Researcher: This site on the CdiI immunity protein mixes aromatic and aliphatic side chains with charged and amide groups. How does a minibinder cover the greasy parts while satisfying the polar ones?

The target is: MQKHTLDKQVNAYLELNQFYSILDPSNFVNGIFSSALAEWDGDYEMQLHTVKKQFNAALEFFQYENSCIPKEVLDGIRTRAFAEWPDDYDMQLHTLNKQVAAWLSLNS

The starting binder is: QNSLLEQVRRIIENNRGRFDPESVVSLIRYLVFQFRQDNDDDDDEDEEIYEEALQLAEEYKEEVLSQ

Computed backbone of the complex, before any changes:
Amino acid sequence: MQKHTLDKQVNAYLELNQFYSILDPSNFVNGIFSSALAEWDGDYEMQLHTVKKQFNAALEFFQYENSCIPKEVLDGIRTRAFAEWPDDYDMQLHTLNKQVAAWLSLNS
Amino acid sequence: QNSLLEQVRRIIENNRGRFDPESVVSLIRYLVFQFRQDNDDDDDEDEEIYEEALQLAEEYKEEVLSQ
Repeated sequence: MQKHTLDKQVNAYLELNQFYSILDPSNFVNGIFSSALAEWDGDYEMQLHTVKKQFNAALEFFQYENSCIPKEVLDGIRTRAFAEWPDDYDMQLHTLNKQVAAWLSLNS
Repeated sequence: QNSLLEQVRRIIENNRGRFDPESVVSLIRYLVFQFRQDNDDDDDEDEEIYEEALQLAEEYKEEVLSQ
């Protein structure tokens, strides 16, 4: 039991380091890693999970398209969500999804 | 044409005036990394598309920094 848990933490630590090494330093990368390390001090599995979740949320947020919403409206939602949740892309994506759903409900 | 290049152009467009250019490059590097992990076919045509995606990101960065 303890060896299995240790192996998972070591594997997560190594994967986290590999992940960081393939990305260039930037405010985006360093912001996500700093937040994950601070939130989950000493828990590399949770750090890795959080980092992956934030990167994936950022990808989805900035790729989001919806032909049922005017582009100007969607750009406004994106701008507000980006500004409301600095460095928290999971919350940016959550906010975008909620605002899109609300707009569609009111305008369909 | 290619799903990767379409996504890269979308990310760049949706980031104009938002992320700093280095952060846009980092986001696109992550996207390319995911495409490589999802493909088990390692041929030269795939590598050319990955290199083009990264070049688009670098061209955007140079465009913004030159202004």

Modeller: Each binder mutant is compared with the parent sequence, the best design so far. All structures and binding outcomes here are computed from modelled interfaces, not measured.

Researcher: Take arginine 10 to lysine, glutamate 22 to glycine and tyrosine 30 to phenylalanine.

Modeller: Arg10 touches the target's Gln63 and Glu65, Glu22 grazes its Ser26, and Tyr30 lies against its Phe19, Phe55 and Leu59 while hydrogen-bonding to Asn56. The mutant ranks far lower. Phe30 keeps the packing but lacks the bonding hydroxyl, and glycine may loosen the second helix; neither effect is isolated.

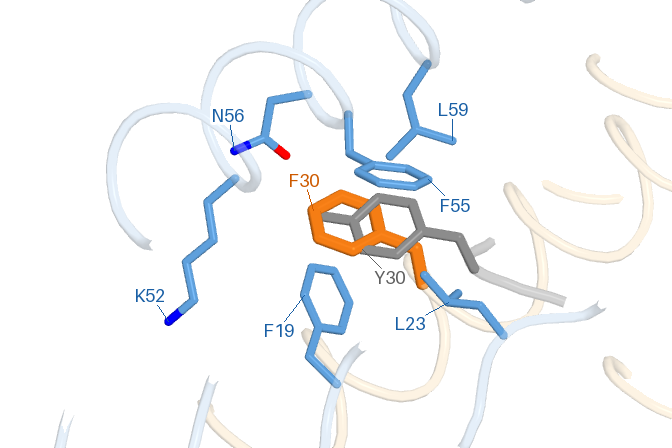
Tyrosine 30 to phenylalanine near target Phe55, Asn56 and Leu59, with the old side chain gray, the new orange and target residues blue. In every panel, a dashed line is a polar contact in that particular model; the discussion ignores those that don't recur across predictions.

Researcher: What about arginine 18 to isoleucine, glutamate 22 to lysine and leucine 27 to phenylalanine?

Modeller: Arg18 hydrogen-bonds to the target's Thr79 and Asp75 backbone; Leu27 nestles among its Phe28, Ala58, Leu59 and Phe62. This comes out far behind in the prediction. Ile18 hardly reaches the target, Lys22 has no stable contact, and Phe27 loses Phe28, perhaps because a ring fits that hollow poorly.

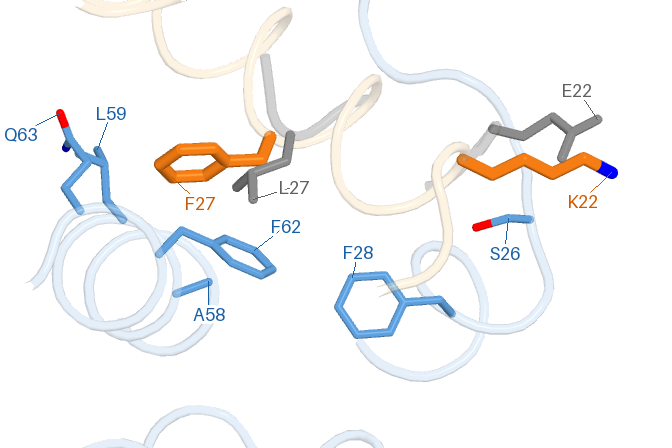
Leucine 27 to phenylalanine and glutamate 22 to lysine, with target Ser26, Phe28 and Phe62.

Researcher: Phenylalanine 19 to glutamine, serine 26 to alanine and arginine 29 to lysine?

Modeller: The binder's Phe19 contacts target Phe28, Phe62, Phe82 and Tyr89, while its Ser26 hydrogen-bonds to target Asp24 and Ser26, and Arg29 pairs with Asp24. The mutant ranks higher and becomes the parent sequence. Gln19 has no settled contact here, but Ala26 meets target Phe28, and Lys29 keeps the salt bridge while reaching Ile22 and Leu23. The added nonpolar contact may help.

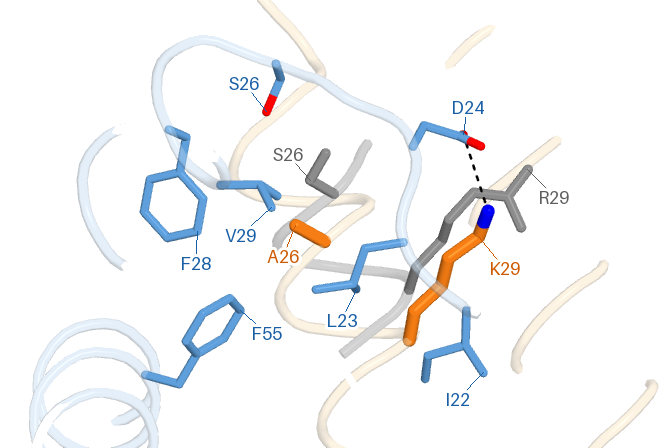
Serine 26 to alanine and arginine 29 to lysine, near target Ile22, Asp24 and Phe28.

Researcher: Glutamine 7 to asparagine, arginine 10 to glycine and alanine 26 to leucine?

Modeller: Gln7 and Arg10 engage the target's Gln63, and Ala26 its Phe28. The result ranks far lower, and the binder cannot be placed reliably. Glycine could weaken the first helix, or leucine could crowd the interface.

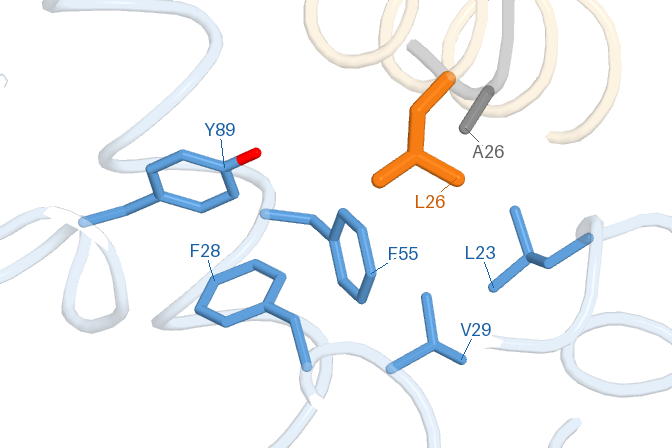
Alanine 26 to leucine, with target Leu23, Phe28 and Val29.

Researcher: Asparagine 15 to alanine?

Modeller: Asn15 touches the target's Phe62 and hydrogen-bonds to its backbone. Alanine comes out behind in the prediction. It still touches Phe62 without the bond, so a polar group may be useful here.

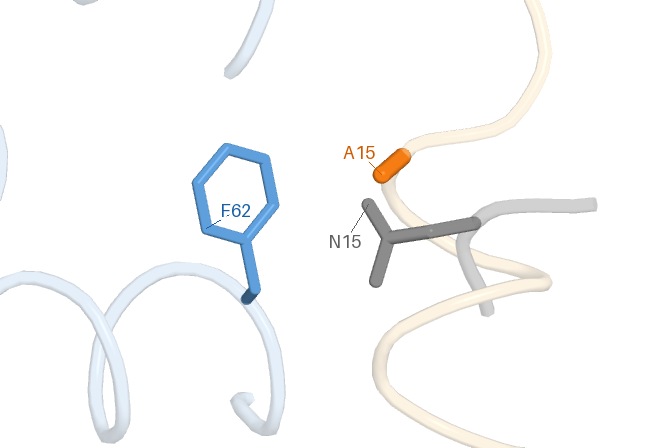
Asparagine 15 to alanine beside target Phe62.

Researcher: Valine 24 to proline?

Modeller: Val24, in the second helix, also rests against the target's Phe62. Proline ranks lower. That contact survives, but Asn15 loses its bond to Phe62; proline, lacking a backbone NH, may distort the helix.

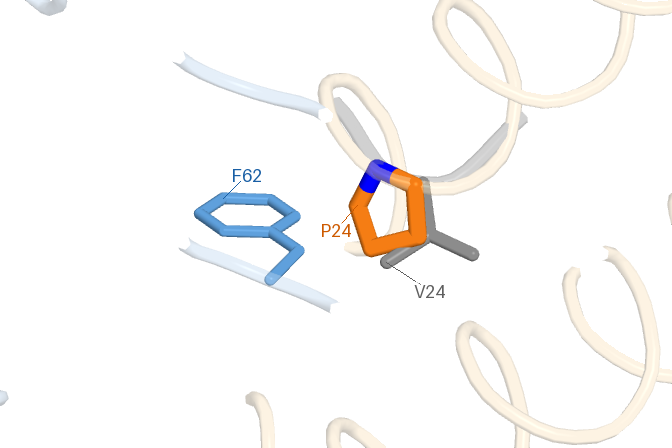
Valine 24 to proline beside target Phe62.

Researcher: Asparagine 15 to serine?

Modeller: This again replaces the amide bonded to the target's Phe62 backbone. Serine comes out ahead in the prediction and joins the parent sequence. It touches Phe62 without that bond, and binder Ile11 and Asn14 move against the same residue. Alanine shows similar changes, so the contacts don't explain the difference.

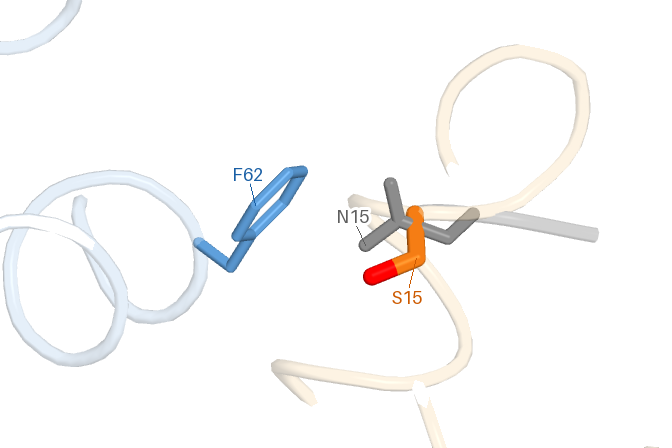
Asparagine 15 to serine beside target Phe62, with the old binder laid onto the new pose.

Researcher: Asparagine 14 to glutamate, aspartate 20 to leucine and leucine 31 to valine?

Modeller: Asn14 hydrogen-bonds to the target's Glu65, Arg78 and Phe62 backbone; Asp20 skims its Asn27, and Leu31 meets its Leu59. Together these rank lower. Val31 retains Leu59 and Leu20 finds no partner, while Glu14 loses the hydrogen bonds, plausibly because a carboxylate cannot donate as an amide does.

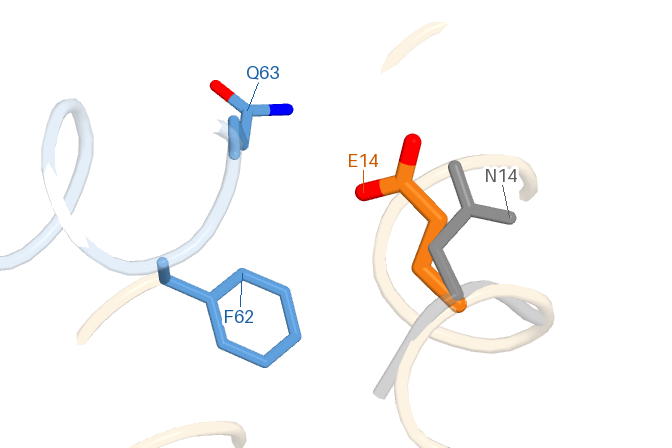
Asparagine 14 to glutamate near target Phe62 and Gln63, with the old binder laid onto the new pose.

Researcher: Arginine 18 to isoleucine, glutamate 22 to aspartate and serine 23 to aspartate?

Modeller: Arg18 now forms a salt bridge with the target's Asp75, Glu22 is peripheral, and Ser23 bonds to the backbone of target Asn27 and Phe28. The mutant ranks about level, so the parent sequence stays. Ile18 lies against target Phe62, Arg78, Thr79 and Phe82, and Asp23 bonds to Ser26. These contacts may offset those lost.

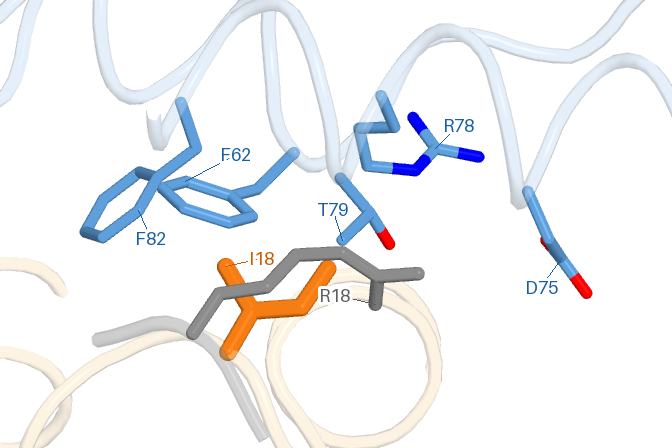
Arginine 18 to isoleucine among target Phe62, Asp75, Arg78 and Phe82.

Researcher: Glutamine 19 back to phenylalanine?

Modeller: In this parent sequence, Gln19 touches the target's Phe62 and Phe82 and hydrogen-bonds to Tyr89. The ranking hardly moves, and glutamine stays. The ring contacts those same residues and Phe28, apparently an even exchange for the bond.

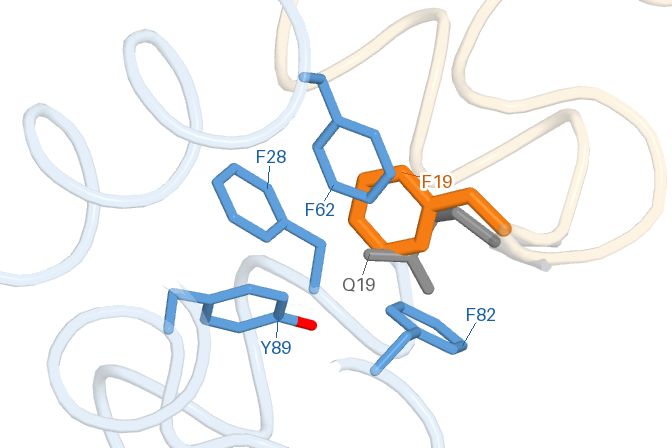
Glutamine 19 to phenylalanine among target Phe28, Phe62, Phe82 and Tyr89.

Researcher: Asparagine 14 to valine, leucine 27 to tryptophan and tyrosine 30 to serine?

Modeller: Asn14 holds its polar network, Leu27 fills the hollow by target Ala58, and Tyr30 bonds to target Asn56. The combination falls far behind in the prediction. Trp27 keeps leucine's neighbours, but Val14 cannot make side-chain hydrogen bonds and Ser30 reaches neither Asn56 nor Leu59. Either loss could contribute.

_YOUR GOAL_
Repeat only the stretch of data above that runs from the line with "Researcher: Arginine 18" to the line with "Modeller: In this". Keep both end lines; exclude pictures.

_RESPONSE TO THIS EXERCISE_
Researcher: Arginine 18 to isoleucine, glutamate 22 to aspartate and serine 23 to aspartate?

Modeller: Arg18 now forms a salt bridge with the target's Asp75, Glu22 is peripheral, and Ser23 bonds to the backbone of target Asn27 and Phe28. The mutant ranks about level, so the parent sequence stays. Ile18 lies against target Phe62, Arg78, Thr79 and Phe82, and Asp23 bonds to Ser26. These contacts may offset those lost.

Arginine 18 to isoleucine among target Phe62, Asp75, Arg78 and Phe82.

Researcher: Glutamine 19 back to phenylalanine?

Modeller: In this parent sequence, Gln19 touches the target's Phe62 and Phe82 and hydrogen-bonds to Tyr89. The ranking hardly moves, and glutamine stays. The ring contacts those same residues and Phe28, apparently an even exchange for the bond.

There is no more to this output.